Hindi Zahra è cresciuta in Marocco, circondata da musica e balli. Le prime melodie che ascolta sono quelle della musica tradizionale berbera, la musica indiana ed egiziana, per poi passare al rock psichedelico, al reggae e alla musica soul. A 12 si trasferisce a Parigi ed è in Francia che inizia la sua carriera da musicista.

Hindi Zahra si è formata prima di tutto esibendosi dal vivo, sul palcoscenico trova l’ispirazione che la porta in seguito in studio di registrazione a dare vita al suo primo album, Handmade. L’album di debutto è preceduto da una canzone che colpisce direttamente al cuore, Beautiful Tango, un piccolo capolavoro, la sua voce suadente cattura, la chitarra viaggia in terre lontane, non si può far altro che seguirla.

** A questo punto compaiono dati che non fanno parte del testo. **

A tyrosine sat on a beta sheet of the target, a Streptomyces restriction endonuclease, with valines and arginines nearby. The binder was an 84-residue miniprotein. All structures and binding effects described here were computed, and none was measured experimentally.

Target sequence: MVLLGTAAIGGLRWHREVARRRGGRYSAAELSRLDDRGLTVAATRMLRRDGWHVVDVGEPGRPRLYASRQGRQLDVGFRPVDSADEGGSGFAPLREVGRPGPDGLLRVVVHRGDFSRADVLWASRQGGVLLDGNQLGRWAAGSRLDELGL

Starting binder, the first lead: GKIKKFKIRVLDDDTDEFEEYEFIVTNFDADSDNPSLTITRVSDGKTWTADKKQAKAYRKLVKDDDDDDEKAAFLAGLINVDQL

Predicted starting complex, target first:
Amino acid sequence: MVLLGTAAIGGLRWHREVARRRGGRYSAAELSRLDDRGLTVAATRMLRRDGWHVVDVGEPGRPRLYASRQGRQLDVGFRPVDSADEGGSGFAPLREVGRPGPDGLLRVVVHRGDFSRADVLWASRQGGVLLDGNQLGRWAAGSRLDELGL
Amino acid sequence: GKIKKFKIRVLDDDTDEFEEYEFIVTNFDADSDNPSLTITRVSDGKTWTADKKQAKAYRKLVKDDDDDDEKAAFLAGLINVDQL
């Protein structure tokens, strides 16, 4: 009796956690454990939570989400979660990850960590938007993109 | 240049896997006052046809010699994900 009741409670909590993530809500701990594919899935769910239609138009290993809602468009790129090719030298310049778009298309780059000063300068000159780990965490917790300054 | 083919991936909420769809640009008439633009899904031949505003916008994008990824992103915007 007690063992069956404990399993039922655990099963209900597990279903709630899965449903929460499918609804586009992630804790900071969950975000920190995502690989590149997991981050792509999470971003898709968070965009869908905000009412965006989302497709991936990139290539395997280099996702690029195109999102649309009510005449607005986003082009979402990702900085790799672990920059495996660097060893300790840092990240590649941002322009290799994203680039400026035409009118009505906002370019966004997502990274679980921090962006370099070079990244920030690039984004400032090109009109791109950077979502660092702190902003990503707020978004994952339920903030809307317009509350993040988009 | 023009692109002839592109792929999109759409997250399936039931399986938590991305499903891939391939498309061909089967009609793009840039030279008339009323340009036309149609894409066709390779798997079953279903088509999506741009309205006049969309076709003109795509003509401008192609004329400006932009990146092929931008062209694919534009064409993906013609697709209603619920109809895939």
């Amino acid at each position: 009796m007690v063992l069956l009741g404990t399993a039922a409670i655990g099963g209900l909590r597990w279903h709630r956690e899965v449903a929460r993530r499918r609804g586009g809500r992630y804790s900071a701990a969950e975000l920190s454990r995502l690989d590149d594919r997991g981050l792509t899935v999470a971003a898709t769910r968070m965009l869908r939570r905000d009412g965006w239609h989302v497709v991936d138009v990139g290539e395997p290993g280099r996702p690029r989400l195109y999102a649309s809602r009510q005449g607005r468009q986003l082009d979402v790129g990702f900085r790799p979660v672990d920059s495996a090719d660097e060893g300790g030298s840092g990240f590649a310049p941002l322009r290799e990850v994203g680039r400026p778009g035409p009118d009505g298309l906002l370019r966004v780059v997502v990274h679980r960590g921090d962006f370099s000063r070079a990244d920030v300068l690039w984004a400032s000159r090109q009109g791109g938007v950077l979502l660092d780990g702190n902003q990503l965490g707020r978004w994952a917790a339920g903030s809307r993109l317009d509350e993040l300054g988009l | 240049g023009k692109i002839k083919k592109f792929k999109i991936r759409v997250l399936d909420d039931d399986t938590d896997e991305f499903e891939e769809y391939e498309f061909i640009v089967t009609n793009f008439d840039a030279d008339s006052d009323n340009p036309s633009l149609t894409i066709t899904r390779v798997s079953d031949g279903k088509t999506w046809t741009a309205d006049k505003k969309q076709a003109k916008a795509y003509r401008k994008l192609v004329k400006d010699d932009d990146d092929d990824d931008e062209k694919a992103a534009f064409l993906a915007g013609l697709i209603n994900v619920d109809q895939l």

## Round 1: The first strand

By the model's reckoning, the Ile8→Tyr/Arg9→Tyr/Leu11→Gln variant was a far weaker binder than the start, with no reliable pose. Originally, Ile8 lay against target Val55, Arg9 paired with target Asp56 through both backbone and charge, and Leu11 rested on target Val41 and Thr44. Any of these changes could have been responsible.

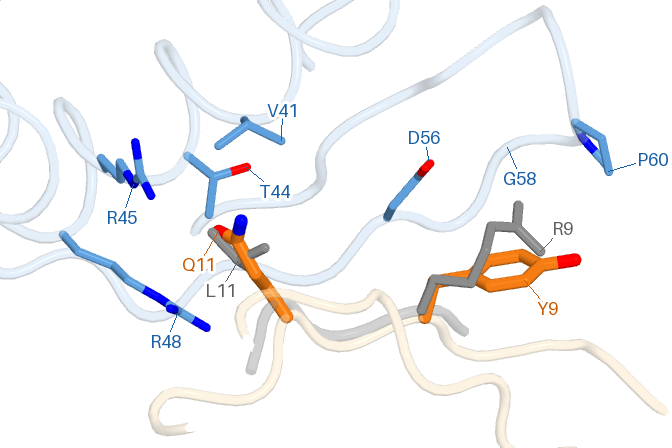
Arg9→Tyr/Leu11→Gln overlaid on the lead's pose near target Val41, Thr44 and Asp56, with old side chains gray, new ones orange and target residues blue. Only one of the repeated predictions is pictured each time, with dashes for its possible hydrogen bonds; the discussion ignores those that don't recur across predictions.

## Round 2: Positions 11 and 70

Tre anni dopo il demo di Beautiful Tango esce l’ormai celebre Handmade, l’album prodotto da Hindi Zahra, dalla A alla Z, che richiama subito l’attenzione del grande pubblico; il suo stile, la sua voce, il suo fascino non passano inosservati.

Nel 2015 esce il secondo disco  Homeland, dove hanno partecipato alla stesura dell’album artisti del calibro di Bombino, per il brano To The ForcesLo stesso Bombino tra l’altro è passato anche lui dal Locomotiv di Bologna qualche anno faIl Locomotiv è sold-out da giorni, e sono bastate poche note per ricreare subito una magia incredibile. Le sue canzoni sono semplici ed essenziali che ti fanno sentire il calore di un popolo e di una terra incantevole come è il Marocco. Il pubblico ha partecipato attivamente al concerto ballando ogni brano, non perdendo mai di vista lo splendore incantevole di Hindi Zahra.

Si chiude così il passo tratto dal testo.